- [Work to be completed] From the line with "Met24→Gln near target" down to the final line of the material below, quote every line exactly and leave out all lines before it.

★ ★ ★ ★

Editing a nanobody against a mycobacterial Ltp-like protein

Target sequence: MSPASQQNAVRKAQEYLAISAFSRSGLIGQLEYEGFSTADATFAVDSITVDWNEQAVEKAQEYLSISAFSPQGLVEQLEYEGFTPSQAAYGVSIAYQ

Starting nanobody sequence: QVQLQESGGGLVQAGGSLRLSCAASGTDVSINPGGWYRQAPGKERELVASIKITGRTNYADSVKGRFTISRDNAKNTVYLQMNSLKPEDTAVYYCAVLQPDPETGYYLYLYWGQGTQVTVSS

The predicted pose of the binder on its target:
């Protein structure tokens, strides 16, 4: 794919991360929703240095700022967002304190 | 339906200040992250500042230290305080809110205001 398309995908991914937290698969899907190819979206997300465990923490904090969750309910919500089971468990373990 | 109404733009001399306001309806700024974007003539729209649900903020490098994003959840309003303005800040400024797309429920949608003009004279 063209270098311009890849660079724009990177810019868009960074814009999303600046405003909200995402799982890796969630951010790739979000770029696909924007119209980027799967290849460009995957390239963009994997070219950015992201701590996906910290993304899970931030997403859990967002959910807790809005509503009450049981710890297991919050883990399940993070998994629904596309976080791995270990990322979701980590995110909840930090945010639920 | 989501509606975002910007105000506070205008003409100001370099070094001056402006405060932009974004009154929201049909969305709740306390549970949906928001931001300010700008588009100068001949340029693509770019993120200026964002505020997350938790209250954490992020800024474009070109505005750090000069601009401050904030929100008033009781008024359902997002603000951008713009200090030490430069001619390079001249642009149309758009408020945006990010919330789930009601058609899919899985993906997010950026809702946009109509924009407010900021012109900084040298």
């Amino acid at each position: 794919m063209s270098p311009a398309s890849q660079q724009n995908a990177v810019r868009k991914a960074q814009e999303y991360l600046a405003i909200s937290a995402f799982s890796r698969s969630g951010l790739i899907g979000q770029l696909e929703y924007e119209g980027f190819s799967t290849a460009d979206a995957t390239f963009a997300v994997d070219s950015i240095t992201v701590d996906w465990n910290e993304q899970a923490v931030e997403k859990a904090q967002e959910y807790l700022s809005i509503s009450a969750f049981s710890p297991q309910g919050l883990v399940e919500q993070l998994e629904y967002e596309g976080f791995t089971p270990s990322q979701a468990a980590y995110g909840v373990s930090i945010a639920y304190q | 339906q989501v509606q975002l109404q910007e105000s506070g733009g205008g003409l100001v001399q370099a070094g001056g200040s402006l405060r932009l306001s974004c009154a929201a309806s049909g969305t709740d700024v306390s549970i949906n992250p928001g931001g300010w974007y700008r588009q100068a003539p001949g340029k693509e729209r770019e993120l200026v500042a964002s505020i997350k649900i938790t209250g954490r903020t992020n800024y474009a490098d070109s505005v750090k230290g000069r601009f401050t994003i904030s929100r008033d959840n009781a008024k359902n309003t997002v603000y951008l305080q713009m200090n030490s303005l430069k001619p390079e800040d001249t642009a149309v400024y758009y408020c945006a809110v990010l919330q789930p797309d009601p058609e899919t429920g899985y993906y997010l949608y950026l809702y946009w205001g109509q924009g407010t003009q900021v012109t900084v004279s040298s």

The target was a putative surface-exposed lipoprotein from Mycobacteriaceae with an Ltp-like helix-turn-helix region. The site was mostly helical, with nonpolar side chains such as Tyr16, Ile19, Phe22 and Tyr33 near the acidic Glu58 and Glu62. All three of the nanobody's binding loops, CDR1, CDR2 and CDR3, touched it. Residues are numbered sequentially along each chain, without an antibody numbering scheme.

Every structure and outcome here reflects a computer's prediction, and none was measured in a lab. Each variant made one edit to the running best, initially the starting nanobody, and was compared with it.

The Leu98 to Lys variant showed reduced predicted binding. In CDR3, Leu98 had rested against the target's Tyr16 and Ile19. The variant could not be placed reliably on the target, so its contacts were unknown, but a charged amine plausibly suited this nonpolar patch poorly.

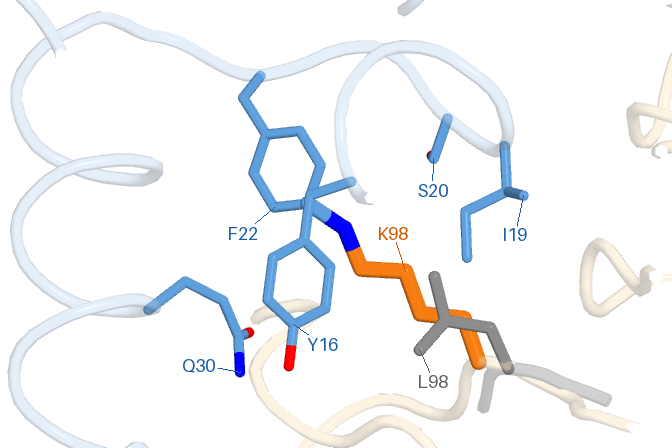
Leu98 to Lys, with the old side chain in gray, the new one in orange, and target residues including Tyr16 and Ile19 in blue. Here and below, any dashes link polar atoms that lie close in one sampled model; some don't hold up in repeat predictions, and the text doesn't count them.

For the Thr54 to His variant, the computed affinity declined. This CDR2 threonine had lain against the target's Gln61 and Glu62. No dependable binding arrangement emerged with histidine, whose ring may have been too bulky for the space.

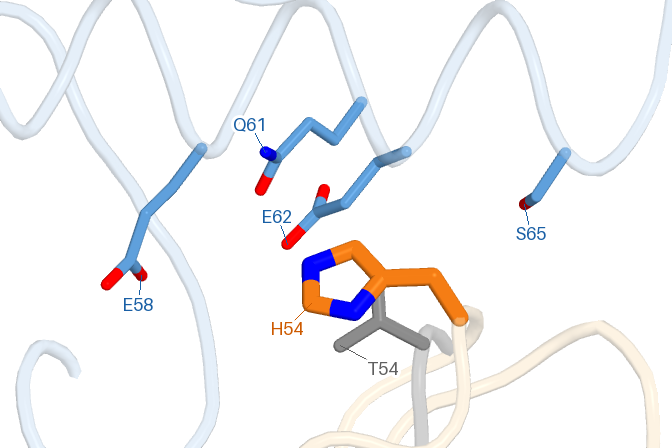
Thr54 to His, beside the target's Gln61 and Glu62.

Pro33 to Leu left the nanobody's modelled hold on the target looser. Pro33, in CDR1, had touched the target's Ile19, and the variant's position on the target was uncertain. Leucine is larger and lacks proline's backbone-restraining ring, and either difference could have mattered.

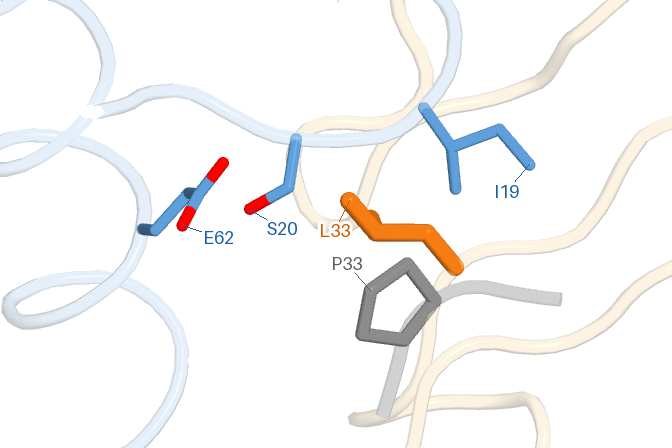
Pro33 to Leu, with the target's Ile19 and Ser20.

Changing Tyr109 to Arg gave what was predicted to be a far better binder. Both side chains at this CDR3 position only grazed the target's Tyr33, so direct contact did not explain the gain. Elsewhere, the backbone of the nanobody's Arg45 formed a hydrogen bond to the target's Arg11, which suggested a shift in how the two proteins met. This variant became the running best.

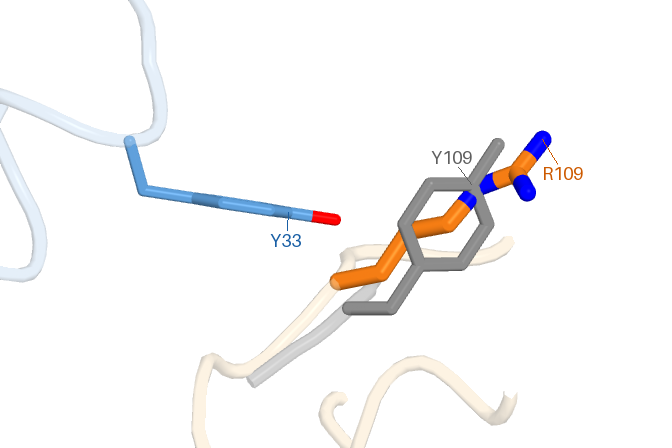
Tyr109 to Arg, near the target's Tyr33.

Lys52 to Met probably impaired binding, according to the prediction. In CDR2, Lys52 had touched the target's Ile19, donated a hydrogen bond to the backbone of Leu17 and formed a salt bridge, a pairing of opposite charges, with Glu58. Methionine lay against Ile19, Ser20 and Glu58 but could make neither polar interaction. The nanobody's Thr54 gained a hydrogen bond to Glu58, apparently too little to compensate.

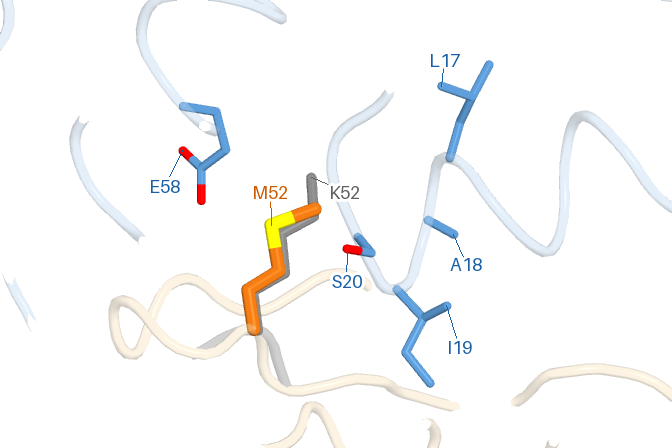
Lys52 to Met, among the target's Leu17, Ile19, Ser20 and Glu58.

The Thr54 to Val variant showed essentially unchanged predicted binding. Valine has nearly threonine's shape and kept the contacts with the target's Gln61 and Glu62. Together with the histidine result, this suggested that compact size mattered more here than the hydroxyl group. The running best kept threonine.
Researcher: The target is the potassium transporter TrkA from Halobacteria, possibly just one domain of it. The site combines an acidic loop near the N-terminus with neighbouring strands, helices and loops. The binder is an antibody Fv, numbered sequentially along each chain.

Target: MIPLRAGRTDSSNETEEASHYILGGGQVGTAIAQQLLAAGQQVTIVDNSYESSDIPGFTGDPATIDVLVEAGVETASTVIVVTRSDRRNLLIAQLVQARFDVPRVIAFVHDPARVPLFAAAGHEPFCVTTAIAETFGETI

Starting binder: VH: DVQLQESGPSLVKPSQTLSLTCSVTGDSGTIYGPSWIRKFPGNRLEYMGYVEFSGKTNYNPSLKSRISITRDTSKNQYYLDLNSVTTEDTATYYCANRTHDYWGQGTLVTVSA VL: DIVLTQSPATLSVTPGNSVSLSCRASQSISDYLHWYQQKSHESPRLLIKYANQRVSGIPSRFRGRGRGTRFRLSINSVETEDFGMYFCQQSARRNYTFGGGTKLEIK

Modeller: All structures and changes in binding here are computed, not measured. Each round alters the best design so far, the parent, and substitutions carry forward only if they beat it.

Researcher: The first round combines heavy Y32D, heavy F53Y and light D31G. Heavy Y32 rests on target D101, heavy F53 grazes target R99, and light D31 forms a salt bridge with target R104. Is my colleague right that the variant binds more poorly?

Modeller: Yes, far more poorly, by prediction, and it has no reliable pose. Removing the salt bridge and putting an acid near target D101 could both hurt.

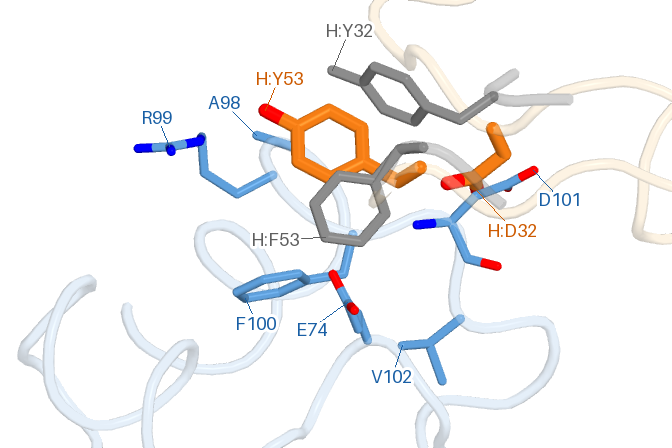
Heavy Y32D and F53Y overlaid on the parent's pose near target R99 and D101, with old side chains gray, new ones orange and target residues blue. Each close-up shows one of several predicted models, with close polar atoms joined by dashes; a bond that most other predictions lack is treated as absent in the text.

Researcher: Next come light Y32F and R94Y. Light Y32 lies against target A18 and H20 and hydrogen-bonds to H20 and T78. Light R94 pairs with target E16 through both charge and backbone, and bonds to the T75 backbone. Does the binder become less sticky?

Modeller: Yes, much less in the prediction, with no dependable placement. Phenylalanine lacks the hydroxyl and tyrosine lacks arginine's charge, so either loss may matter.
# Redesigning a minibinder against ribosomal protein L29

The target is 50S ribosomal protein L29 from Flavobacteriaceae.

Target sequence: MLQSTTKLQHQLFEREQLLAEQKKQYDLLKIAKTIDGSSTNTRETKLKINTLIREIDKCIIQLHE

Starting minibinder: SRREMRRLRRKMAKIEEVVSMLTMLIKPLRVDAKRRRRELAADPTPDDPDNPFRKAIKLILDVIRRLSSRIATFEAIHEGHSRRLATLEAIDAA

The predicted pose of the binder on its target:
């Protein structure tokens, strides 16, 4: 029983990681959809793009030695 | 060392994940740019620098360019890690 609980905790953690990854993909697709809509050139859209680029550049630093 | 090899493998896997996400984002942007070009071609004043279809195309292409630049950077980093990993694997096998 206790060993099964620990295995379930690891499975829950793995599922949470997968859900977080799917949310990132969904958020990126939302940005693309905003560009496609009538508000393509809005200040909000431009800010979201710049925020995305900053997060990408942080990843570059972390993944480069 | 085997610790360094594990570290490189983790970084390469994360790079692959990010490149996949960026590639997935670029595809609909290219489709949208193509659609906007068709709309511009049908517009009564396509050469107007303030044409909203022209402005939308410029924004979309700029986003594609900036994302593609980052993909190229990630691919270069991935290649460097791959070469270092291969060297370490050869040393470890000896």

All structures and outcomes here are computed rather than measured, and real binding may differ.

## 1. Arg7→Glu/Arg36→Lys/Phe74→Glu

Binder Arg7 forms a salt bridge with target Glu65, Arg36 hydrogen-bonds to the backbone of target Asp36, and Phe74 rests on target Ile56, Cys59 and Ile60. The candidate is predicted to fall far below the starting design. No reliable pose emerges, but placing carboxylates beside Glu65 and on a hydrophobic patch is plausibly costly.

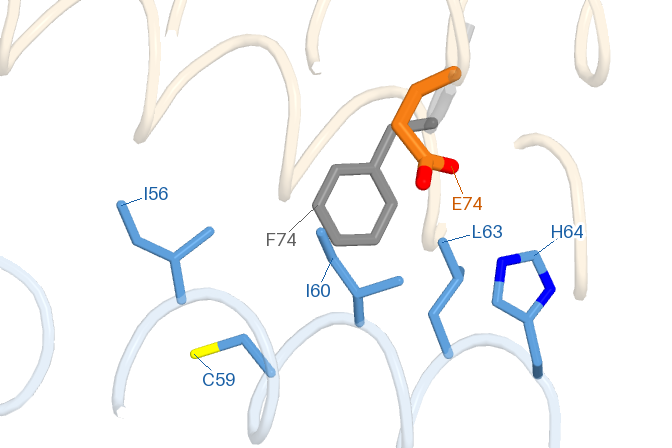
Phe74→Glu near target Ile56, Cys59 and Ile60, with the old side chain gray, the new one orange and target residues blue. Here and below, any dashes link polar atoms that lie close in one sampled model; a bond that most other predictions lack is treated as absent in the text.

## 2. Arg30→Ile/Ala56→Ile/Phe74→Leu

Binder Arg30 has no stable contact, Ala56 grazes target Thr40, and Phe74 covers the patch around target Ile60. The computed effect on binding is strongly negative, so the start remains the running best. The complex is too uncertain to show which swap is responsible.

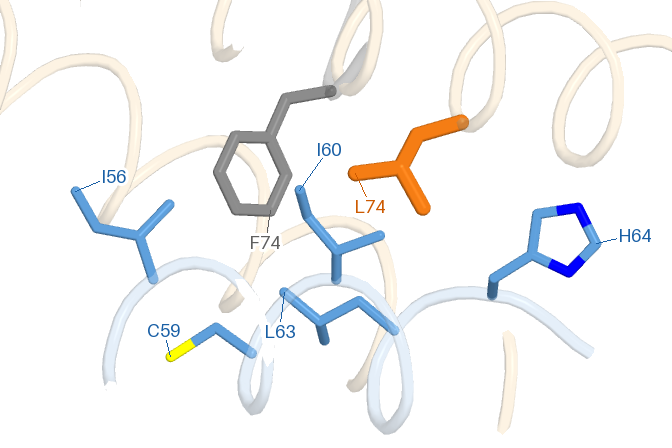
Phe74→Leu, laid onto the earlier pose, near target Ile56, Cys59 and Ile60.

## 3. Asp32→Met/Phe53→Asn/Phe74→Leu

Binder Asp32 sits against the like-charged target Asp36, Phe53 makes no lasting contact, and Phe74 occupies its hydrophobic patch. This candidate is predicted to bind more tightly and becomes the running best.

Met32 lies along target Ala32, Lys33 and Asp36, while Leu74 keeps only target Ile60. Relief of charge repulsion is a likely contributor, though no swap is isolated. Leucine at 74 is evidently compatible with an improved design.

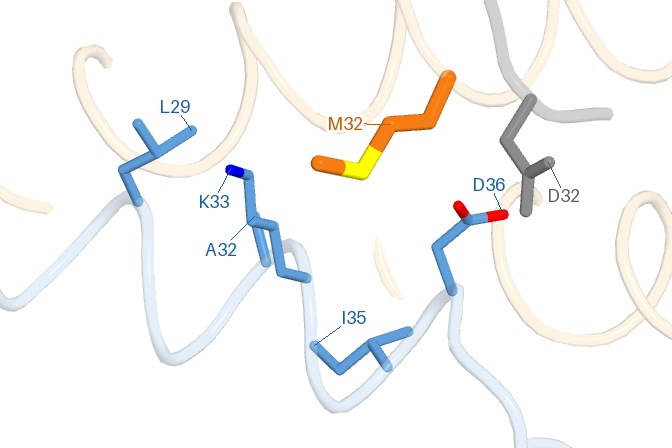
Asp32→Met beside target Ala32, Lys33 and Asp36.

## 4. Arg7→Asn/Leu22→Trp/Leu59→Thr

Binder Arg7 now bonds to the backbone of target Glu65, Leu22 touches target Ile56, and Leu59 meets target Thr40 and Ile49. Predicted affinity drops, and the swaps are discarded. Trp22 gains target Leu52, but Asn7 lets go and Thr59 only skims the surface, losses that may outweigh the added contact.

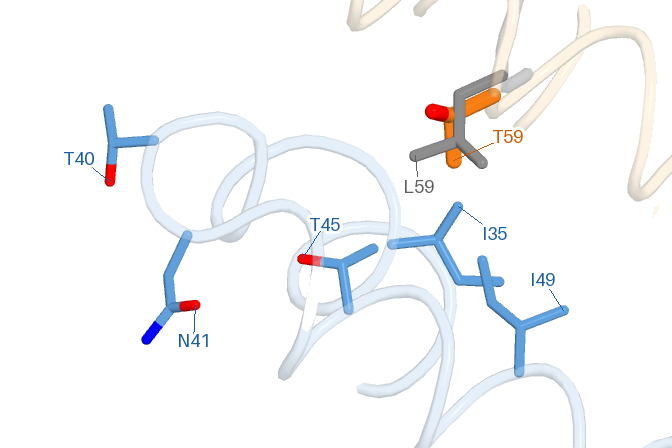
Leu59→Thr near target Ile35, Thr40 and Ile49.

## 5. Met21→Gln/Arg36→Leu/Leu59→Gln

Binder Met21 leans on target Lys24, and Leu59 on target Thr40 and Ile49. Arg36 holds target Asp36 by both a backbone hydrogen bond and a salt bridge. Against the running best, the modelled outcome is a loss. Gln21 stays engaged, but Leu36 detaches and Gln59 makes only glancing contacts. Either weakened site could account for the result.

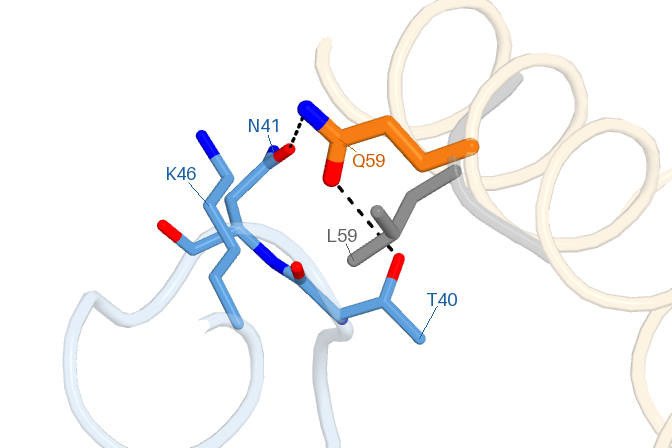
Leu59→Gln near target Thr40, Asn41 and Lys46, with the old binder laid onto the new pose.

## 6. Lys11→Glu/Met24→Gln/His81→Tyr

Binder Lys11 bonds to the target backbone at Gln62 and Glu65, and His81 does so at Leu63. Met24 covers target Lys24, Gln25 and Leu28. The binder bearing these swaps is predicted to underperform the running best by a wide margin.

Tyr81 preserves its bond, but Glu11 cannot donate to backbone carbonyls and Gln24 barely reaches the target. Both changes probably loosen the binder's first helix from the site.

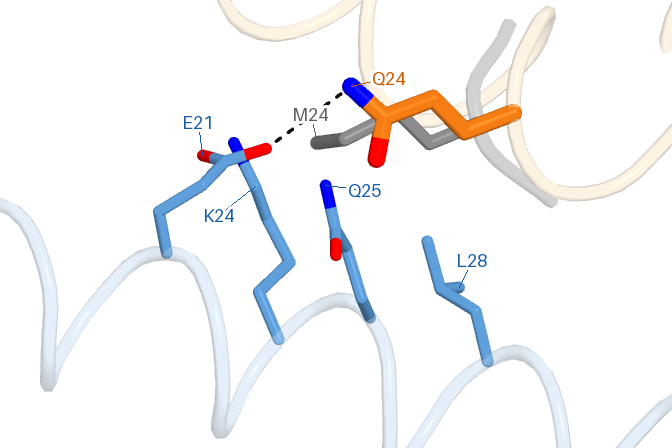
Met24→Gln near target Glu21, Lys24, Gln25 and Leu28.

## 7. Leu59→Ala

★ ★ ★ ★

- [Response area]
Met24→Gln near target Glu21, Lys24, Gln25 and Leu28.

## 7. Leu59→Ala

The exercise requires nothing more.